To use acoustic features and machine learning algorithms to build a speech-based detector that can automatically determine when speech, laughter, and crying occur in an audio recording.

Methods:  

Our data is drawn from a larger dataset of over 140 sessions in which toddlers, 15-30 months of age, interacted with an examiner in a brief play session that included rolling a ball back and forth, looking at pictures in a book, and gentle tickling (Rehg et.al. 2013). The toddlers wore a lapel microphone throughout the interaction, and the sessions were coded to identify onsets and offsets of child speech (vocalizations or verbalizations), laughter, and whining/crying.

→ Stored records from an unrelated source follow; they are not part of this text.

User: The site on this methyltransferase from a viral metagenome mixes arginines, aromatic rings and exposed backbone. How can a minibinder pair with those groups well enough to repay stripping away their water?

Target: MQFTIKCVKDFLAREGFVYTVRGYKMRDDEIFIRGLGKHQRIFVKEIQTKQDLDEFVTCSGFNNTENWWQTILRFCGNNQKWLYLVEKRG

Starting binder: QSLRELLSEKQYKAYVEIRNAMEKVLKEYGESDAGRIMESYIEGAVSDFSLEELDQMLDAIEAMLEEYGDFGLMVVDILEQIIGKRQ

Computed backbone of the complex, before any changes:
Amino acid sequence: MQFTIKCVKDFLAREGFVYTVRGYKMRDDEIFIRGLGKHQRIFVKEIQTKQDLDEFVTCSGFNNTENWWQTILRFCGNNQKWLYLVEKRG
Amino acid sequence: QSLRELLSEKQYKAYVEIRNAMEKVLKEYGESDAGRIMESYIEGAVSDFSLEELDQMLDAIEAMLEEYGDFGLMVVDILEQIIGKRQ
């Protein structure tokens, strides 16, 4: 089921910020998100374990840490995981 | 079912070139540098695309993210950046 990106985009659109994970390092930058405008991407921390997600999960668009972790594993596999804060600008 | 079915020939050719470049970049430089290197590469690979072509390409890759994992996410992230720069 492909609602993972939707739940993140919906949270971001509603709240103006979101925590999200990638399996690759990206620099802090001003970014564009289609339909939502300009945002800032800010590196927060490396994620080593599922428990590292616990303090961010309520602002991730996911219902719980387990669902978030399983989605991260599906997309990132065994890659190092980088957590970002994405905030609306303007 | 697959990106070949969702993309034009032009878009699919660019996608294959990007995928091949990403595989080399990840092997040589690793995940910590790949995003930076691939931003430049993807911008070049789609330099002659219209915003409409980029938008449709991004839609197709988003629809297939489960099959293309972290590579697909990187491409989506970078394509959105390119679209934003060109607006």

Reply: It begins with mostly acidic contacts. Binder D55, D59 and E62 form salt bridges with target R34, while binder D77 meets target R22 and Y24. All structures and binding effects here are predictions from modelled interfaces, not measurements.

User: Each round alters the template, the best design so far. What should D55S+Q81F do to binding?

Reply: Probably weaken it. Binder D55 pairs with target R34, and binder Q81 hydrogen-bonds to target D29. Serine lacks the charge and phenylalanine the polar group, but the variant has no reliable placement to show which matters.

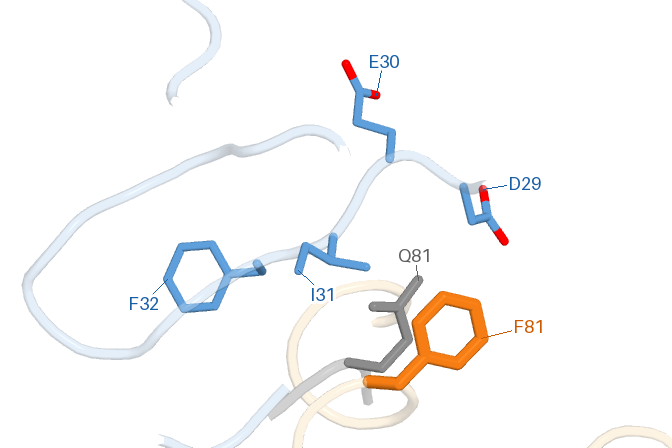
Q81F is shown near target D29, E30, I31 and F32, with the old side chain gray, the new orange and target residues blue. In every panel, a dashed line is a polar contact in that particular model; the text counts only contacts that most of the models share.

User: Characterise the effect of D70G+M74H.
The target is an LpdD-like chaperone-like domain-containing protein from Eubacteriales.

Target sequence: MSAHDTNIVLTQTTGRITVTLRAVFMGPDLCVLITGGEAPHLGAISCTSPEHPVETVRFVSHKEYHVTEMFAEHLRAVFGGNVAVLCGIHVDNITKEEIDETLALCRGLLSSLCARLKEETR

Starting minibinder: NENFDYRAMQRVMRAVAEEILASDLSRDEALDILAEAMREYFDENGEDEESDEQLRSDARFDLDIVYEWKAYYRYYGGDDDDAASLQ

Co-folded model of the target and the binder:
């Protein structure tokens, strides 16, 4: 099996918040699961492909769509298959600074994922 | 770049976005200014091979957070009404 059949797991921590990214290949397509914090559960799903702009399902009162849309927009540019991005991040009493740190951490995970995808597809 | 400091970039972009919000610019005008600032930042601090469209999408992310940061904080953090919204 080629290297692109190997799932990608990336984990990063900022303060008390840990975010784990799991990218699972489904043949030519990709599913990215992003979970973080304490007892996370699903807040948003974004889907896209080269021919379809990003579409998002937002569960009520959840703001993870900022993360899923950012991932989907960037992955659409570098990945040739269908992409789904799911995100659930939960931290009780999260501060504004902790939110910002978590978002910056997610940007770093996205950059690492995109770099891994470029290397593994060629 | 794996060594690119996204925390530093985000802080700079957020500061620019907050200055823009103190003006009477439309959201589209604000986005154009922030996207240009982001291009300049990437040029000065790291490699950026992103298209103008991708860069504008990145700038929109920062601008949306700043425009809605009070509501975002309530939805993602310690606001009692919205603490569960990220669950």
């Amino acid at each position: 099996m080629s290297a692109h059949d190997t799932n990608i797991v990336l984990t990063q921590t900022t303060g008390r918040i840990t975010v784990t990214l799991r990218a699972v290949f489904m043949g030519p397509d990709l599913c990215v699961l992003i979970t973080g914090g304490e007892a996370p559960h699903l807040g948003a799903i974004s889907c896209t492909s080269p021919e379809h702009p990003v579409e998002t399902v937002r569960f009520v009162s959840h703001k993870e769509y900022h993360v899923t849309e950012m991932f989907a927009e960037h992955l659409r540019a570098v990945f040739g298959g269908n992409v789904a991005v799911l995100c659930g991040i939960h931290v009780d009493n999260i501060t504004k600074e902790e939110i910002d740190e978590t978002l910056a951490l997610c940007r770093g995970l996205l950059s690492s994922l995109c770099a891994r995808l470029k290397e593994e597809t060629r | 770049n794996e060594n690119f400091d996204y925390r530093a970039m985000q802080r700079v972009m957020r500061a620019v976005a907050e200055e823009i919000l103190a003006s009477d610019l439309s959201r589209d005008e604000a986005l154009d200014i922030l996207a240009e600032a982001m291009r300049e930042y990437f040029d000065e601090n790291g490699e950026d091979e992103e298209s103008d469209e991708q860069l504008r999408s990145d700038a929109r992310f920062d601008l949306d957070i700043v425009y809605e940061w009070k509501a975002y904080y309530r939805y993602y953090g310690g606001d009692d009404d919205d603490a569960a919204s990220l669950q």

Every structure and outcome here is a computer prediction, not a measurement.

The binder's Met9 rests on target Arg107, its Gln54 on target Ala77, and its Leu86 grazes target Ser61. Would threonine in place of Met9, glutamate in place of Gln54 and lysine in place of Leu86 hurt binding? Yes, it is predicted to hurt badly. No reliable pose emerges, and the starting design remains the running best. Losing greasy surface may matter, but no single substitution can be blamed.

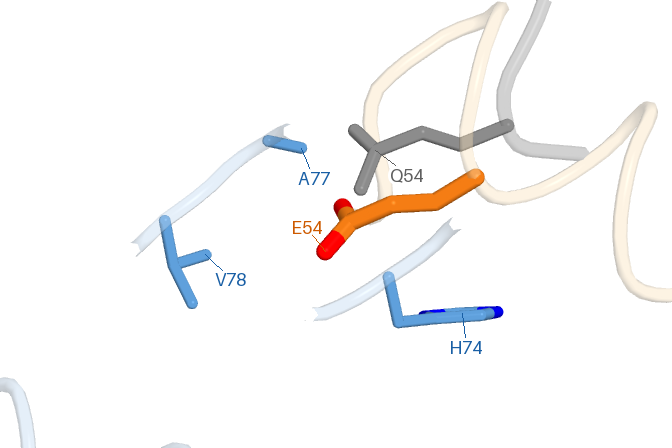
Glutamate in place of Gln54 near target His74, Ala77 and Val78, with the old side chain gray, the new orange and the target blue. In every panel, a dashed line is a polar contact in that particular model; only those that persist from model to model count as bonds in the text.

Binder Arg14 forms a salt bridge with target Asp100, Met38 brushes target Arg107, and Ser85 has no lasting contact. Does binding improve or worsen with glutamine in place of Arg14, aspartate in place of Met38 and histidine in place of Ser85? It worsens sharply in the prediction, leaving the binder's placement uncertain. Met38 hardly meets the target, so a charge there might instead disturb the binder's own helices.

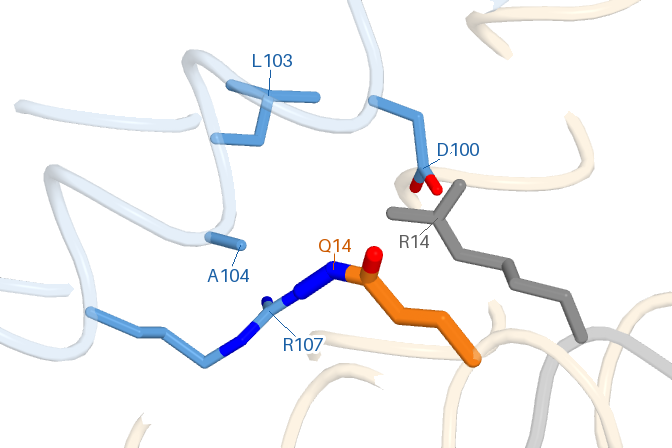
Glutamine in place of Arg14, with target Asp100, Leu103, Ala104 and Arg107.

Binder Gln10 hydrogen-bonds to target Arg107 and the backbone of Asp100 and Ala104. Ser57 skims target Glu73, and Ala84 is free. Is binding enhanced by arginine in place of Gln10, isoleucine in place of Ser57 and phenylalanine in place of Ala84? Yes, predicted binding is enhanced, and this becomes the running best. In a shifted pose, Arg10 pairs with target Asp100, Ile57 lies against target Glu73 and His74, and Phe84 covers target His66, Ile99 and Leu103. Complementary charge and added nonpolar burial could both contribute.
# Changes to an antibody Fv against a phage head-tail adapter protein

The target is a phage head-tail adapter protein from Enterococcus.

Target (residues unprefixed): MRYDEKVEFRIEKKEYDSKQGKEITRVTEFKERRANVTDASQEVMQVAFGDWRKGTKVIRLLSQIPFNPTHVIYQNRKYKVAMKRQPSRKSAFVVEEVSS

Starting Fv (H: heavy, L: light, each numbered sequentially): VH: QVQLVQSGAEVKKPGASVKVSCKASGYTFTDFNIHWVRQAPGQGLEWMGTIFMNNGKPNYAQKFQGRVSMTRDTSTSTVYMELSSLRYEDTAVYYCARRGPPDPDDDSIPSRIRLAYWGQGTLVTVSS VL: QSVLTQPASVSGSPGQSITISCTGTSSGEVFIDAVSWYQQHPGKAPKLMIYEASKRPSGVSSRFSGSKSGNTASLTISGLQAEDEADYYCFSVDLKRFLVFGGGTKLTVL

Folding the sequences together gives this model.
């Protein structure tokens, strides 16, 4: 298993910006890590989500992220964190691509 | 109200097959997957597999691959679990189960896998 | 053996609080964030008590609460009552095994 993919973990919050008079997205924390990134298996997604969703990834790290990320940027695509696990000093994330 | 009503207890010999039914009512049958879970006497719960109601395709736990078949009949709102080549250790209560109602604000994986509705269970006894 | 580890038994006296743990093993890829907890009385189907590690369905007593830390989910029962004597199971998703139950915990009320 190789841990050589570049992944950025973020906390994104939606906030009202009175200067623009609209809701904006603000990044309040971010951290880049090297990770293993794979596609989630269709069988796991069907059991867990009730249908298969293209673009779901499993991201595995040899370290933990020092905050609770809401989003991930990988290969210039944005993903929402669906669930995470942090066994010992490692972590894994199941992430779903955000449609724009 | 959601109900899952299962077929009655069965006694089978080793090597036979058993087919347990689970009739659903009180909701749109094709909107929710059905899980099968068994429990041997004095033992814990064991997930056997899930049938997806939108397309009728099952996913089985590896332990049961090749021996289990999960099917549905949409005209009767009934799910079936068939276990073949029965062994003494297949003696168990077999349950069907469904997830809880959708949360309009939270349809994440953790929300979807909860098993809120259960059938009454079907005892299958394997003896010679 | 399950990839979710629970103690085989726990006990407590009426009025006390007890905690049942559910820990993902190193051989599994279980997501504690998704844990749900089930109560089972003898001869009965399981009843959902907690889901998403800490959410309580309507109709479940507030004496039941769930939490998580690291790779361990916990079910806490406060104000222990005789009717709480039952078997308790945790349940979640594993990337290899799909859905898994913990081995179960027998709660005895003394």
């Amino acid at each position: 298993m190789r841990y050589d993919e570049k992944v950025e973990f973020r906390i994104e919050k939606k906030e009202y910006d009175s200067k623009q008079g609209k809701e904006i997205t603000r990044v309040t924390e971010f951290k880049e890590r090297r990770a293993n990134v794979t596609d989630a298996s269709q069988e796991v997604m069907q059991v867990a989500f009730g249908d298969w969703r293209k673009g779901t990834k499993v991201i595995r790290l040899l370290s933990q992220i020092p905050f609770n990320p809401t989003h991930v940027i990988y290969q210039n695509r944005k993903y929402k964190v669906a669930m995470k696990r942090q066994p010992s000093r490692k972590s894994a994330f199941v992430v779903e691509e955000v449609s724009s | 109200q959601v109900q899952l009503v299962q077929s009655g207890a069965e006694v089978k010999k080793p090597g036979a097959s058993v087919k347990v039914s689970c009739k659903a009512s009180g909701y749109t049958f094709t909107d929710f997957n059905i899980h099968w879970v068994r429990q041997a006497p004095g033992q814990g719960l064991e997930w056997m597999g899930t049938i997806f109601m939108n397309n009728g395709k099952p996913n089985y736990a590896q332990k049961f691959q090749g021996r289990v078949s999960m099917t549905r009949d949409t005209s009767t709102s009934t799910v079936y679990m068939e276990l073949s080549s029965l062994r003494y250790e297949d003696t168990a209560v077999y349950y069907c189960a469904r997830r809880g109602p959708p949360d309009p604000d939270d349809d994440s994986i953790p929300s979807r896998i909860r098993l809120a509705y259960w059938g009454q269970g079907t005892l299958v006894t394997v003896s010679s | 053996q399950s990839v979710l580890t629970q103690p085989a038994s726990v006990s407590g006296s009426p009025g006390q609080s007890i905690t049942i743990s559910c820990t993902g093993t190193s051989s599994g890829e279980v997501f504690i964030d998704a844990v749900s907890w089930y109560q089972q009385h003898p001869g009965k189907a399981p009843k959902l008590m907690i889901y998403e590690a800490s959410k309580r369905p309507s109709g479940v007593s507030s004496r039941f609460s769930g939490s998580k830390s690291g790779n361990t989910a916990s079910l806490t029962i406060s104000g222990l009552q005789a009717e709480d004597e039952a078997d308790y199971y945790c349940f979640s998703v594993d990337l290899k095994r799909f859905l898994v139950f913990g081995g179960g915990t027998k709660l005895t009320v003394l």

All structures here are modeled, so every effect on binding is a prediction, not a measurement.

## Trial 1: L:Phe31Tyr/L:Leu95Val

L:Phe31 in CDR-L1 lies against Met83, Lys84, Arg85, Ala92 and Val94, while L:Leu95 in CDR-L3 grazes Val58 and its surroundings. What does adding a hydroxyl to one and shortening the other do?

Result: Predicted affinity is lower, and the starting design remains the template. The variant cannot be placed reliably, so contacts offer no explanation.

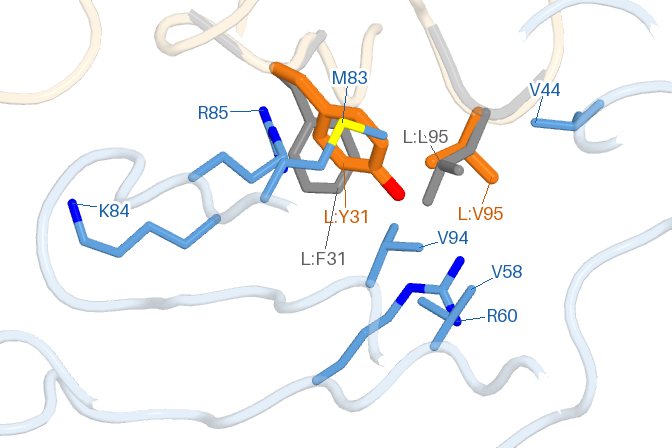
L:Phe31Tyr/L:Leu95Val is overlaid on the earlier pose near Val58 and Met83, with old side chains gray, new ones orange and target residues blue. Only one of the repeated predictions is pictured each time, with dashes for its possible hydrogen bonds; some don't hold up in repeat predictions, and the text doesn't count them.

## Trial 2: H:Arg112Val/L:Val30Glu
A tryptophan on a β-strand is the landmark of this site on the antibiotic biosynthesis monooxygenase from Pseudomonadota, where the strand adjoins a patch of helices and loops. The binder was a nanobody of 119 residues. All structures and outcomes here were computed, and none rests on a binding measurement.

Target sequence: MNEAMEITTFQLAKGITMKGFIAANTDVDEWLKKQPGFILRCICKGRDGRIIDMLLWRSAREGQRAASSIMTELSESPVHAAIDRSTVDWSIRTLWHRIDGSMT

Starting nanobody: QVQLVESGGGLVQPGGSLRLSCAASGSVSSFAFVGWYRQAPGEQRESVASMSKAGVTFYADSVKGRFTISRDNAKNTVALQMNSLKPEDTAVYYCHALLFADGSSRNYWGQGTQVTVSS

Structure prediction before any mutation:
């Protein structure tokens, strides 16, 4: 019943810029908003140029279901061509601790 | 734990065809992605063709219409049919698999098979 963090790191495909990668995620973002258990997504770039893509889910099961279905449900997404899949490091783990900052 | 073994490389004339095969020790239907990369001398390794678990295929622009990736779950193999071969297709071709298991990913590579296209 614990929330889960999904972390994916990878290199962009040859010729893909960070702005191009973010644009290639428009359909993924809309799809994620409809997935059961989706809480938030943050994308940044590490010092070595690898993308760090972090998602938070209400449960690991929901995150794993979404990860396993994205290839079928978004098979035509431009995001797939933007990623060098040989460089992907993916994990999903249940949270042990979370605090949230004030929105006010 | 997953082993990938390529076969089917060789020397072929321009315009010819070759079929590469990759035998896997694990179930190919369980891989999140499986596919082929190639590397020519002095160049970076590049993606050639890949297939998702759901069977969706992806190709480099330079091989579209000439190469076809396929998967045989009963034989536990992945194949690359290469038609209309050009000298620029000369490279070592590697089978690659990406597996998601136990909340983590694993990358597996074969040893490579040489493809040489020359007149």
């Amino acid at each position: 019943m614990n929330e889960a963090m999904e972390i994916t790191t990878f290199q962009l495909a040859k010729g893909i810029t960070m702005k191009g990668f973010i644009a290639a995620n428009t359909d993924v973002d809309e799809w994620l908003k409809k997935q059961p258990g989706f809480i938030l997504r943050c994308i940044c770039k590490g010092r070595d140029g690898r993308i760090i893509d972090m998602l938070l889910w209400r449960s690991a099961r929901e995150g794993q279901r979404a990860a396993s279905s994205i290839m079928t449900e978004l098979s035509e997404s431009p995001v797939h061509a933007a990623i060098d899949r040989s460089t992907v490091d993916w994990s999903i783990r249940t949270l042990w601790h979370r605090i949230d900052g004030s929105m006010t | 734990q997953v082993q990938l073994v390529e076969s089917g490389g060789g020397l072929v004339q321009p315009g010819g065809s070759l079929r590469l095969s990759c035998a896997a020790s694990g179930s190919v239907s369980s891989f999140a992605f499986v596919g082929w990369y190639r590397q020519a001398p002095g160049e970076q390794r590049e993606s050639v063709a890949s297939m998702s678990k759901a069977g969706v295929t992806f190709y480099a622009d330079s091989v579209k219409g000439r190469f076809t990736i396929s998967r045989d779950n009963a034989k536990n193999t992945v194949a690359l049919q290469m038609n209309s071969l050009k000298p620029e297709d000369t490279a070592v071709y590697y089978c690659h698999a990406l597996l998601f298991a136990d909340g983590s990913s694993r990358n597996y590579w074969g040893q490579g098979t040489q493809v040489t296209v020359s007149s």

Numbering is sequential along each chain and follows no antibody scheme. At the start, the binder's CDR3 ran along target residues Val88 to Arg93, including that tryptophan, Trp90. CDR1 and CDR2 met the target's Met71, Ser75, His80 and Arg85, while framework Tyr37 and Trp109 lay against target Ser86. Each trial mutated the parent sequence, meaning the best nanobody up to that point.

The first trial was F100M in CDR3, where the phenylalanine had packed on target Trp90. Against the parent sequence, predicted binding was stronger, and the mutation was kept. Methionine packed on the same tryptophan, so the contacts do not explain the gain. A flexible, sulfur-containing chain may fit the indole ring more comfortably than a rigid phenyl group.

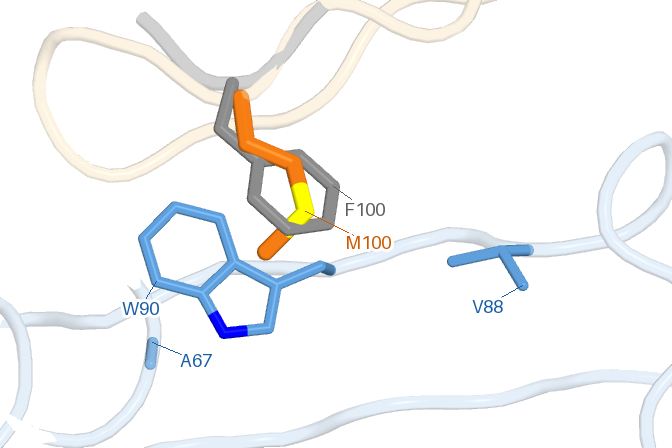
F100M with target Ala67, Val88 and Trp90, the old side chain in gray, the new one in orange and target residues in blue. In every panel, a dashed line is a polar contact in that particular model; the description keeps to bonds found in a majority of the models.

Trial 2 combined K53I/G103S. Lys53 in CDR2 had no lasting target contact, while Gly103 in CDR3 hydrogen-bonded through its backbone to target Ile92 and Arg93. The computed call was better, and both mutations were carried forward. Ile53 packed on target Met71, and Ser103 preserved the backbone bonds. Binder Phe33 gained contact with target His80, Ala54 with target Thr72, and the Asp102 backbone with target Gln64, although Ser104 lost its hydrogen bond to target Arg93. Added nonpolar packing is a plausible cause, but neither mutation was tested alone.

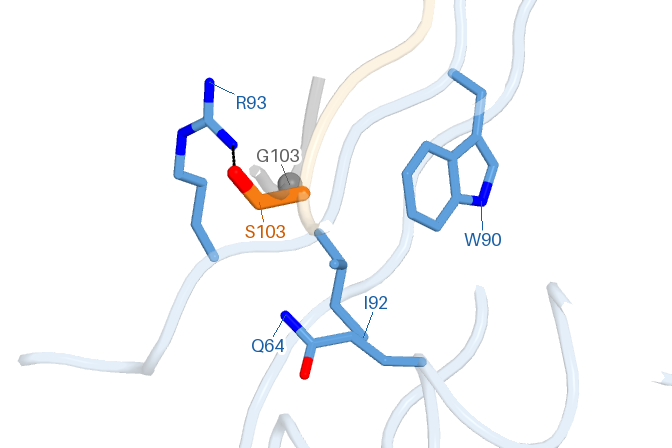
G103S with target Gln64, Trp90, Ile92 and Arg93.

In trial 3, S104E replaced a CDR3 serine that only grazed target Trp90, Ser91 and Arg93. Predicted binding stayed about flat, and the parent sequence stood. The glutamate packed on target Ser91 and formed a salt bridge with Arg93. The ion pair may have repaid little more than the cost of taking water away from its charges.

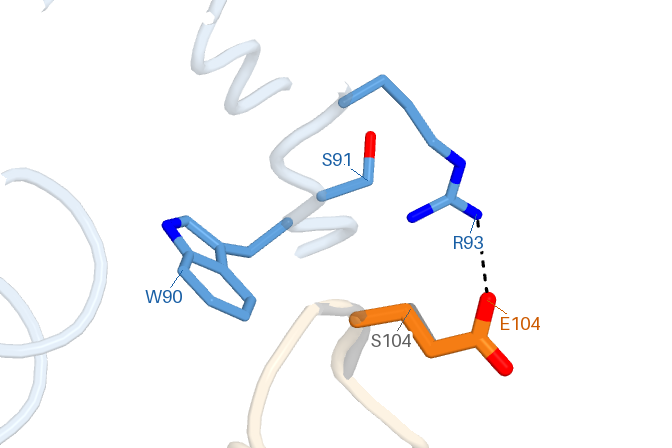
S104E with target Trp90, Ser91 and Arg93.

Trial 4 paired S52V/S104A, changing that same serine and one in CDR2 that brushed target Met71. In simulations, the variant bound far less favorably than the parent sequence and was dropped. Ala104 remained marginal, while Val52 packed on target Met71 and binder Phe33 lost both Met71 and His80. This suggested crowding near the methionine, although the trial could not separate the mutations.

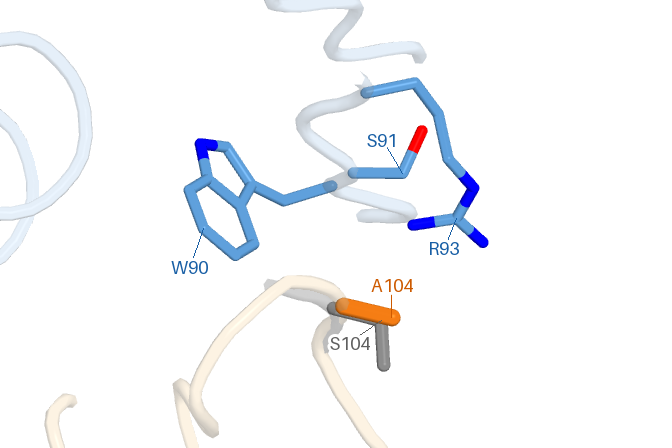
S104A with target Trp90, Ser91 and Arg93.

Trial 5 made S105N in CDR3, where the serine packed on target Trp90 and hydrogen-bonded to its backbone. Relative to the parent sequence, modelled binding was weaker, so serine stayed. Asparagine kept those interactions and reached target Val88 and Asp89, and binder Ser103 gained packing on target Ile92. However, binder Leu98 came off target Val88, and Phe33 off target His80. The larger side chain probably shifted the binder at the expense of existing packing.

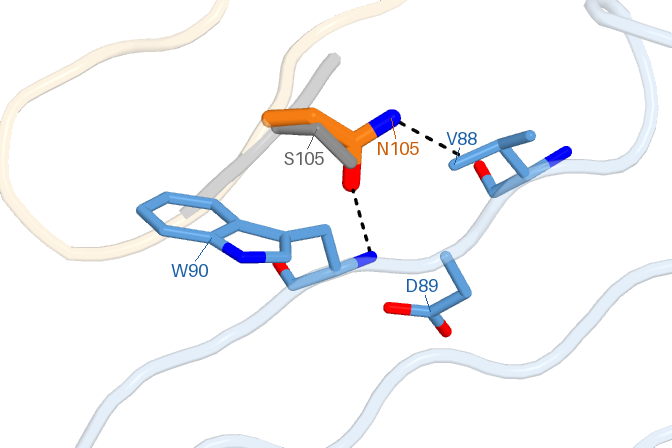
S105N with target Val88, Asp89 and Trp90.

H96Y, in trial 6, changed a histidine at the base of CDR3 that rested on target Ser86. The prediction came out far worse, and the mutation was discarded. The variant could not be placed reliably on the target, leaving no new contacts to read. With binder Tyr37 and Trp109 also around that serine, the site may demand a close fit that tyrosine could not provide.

We used audio data from 35 children, which together included 483 speech segments, 49 laughter segments, and 58 whining/crying segments. We used the audio feature extraction tool, openSMILE, to extract 988 spectral and prosodic features from these segments. The most useful features in discriminating speech, laughter, and crying were selected using the information gain criterion and the forward selection technique.

Results:  

We developed three binary classifiers to discriminate between speech and laughter, speech and crying, and laughter and whining. The classification of different types of speech segments was done with a support vector machine (SVM) with a quadratic kernel (degree = 2), using 10-fold cross-validation. The accuracy for discriminating between speech and laughter was 80.6%, between speech and whining was 84.5%, and between whining and laughter 86.9%. The features that were common to the three classifiers were pitch, line spectral pair frequencies (resonant frequencies in the vocal tract when the glottis is fully open and closed), and mel-frequency cepstral coefficients (representation of power spectrum mapped to a psychoacoustical scale). 

Conclusions:  

We have demonstrated reasonable discrimination between speech and paralinguistic cues along with discrimination between different paralinguistic cues. The results are significantly better than chance (50%) and may lead to a clinical setup where large amounts of speech data from at-risk infants could be parsed automatically.